CCM was aspirated from the wells and replaced with 100µl CGM-E comprised of RPMI- 1640 (BioWhittakerTM) with 10mM HEPES, 2mM L-glutamine, gentamicin (10µg/ml), Amphotericin B (5µg/ml), glucose (5.4mg/ml) and 10% FBS. Cycloheximide was not used in any experiments, because it inhibits eukaryotic cell replication by interfering with the 60S ribosomal subunit (Elela and Nazar, 1997), which would prevent eukaryotic host cells from behaving as they would in an in vivo situation.
Cells were infected in triplicate with 3 C. trachomatis reference strains (serovars L1, L2 and L3), 1 OG strain (serovar E), 3 LGV clinical isolates or 50µl sterile SPG for the negative control and maximum LDH release control. After addition of the inoculum or SPG, plates were centrifuged at 1200 x g for 1 h, incubated at 37°C or 33°C for 1 h, then the inoculum removed and replaced with 150µl fresh CGM-E. At this point 150µl CGM-E was added to 6 empty wells for subsequent use as the volume correction control and culture medium background control. Plates were incubated at 37°C or 33°C for 5 days.
Each day post-infection, 1 plate from each cell line and both temperatures for the HaCaT cell line, was removed from the incubator for use in the LDH assay and chlamydial growth curve study. The remaining plates were centrifuged at 1200 x g for 1 h each day then returned to the incubator. On the second day post-infection 100 µl fresh CGM-E was added to all remaining wells, while 50 µl fresh CGM-E was added on day 4.
For the LDH assay, lysis solution was added to the volume correction and maximum LDH release control. The volume added was 10% of the volume of CGM-E in the well, therefore on days 1 and 2, 15µl was added, on days 3 and 4, 25µl lysis solution was added, while 30µl lysis solution was added on day 5. The solution in each well was mixed by stirring with a pipette tip, and the plates returned to the incubator for 45 minutes until the cells had lysed. The solution was mixed by pipetting up and down, then cellular debris pelleted by centrifugation at 250 x g for 4 minutes.

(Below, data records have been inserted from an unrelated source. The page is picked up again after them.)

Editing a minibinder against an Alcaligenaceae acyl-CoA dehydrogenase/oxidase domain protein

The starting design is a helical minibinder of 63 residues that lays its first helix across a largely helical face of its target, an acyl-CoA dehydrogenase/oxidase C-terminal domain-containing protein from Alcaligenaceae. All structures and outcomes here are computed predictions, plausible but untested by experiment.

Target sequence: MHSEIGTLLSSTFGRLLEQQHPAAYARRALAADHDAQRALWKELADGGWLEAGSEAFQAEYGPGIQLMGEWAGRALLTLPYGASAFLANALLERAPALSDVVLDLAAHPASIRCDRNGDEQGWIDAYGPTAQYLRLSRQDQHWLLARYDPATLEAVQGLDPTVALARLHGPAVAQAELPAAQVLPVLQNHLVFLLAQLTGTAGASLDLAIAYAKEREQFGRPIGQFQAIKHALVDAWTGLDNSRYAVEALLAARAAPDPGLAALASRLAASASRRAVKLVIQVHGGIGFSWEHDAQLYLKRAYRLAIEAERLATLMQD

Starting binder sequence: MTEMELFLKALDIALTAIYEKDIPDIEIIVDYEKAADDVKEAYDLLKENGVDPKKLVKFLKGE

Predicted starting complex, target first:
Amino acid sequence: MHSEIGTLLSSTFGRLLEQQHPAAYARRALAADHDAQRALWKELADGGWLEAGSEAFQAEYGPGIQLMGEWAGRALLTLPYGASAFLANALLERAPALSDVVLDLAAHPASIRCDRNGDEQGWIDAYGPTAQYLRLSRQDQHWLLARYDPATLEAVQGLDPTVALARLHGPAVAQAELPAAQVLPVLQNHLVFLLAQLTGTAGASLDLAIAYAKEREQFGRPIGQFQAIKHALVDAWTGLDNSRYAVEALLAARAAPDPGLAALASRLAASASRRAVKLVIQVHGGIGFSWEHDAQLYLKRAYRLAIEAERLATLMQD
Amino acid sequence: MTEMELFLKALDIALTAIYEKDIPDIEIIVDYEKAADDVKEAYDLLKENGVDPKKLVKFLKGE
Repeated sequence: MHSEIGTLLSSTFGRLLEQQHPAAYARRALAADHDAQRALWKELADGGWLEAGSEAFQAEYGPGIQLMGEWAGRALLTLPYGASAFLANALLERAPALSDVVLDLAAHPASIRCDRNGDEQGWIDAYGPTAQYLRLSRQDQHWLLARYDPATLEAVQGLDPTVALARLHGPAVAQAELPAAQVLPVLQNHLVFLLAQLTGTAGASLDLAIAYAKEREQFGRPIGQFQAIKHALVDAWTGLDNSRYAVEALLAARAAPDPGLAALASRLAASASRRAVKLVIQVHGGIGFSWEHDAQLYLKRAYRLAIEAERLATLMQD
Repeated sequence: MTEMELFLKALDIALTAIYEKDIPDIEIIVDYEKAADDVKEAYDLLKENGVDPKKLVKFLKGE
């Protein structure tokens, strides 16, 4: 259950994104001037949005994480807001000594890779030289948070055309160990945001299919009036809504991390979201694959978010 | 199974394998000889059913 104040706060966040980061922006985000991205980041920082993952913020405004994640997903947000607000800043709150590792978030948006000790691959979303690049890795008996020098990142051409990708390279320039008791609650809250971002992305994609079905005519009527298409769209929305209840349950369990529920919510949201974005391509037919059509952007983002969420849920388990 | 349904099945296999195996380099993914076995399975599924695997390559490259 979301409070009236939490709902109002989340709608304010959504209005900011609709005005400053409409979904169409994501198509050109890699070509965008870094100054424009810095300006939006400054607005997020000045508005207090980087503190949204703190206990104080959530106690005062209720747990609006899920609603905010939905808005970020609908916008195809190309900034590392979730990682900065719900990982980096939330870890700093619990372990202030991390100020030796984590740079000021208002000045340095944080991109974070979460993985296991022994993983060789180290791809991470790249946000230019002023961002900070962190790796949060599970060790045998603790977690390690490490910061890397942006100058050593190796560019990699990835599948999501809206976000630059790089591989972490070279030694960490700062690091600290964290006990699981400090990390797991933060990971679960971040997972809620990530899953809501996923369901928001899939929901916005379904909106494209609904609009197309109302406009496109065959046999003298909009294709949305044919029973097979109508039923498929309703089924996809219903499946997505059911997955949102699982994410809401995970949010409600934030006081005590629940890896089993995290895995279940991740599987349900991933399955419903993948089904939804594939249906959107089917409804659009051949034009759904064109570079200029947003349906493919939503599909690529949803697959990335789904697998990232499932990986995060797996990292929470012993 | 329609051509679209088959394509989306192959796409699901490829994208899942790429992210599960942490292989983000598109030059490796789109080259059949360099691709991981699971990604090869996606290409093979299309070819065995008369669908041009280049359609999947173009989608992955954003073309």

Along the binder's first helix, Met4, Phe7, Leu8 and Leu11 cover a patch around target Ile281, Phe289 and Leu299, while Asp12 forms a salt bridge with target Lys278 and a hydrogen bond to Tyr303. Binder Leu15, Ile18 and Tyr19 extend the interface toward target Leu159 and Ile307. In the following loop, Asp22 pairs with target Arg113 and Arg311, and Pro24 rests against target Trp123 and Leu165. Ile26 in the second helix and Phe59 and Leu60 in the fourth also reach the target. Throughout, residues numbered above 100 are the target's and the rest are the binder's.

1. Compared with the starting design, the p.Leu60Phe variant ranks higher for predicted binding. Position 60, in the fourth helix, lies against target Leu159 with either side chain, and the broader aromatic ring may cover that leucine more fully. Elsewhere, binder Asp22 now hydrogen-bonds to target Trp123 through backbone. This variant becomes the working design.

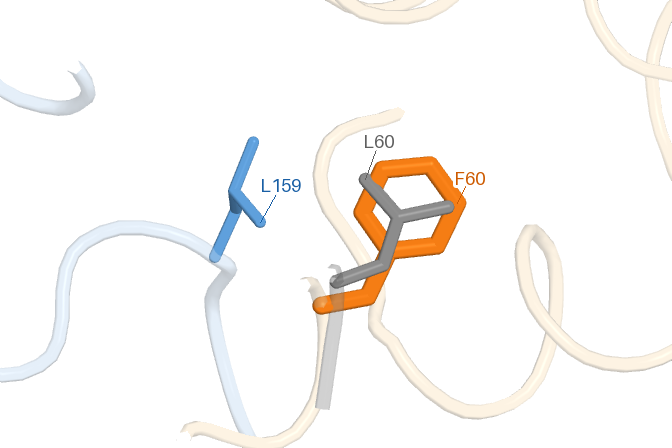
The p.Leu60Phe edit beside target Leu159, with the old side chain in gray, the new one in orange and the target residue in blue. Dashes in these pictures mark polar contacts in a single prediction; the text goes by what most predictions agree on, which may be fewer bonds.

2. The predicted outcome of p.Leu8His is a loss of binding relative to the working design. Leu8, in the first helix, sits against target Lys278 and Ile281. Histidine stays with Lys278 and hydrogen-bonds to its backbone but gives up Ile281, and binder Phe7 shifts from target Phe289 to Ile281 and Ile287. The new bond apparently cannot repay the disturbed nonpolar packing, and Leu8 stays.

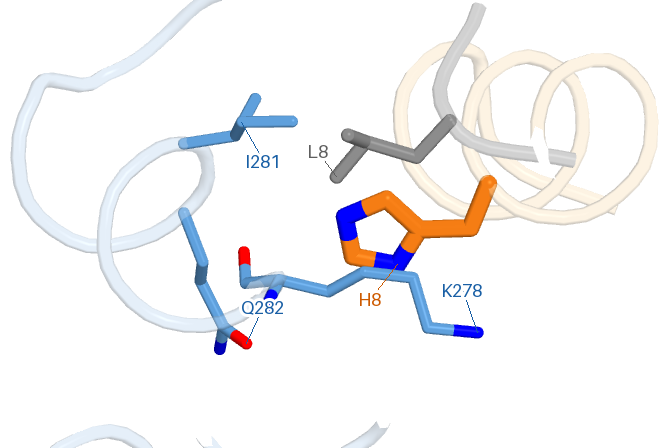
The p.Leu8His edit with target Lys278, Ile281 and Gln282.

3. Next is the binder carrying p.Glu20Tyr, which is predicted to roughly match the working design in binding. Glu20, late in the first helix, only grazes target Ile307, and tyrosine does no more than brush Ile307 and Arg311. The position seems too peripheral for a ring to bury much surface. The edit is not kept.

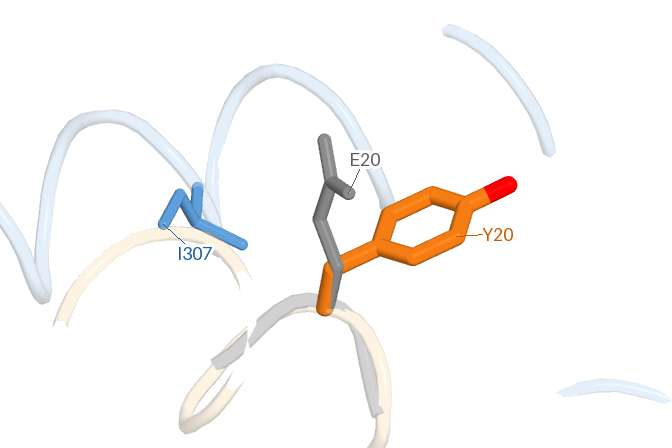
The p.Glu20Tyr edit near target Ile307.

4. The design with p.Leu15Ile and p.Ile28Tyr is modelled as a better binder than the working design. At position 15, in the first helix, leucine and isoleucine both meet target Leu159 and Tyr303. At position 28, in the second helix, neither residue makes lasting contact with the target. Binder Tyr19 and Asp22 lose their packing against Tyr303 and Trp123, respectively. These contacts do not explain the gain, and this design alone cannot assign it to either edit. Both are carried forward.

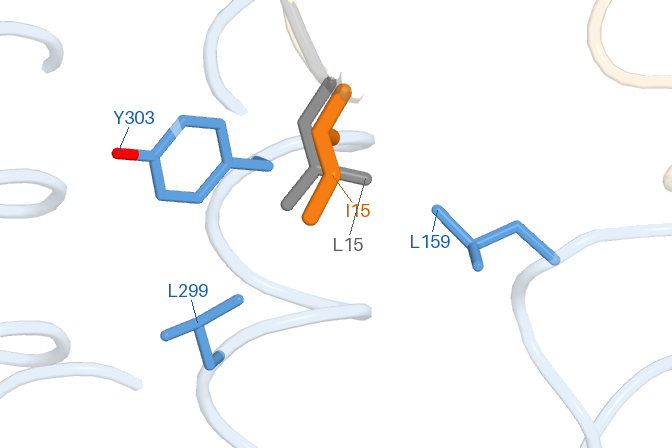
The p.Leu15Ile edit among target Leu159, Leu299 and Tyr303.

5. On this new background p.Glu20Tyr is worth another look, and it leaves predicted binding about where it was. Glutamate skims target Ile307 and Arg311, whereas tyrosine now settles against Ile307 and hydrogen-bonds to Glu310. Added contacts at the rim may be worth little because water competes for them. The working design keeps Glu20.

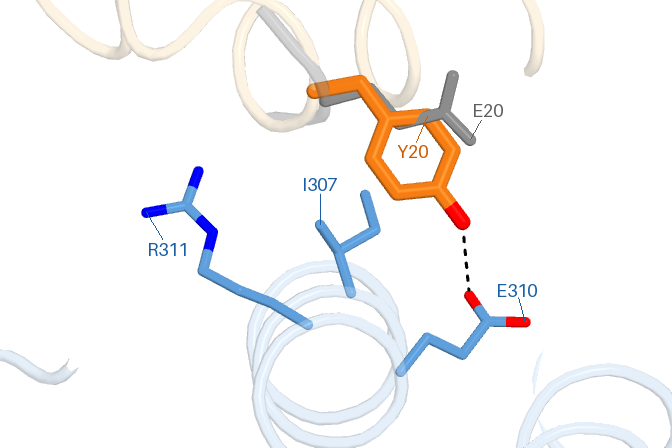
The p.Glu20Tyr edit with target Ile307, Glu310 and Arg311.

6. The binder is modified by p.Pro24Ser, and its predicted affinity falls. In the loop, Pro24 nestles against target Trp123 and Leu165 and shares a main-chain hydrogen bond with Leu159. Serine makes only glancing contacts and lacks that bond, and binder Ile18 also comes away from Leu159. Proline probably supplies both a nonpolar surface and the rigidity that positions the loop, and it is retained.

Twenty-five microlitres supernant was transferred from each well to a clean well on a new flat-bottom 96-well TC plate. Because of the high LDH activity, the superant was diluted with 25µl PBS to produce a final volume of 50µl. Reconstituted substrate mix (50 µl) was added to each well. The plates were covered with foil and incubated at room temperature for 20 minutes. The reaction was stopped with 50µl stop solution (1M acetic acid) and the absorbance read at λ 492nm using an Anthos 2010 version 1.7 microplate reader.
Before calculation of the percentage cytotoxicity, the average absorbance of the volume correction control was subtracted from the maximum LDH release control, and the average absorbance values of the culture medium background control subtracted from all other absorbance values.
The corrected absorbance values were used to calculate the percent cytotoxicity in the following calculation:
% cytotoxicity = Experimental – Host Spontaneous x 100 Host Maximum – Host Spontaneous
This experiment was performed 3 times in triplicate.
No effector cell (chlamydia) spontaneous LDH release was measured since C. trachomatis is an obligate intracellular organism, and thus unable to replicate in the absence of a eukaryotic host. These organisms rely on adenosine triphosphate (ATP) from their host, and there are no reports of this organism possessing LDH, an enzyme of the glycolytic pathway.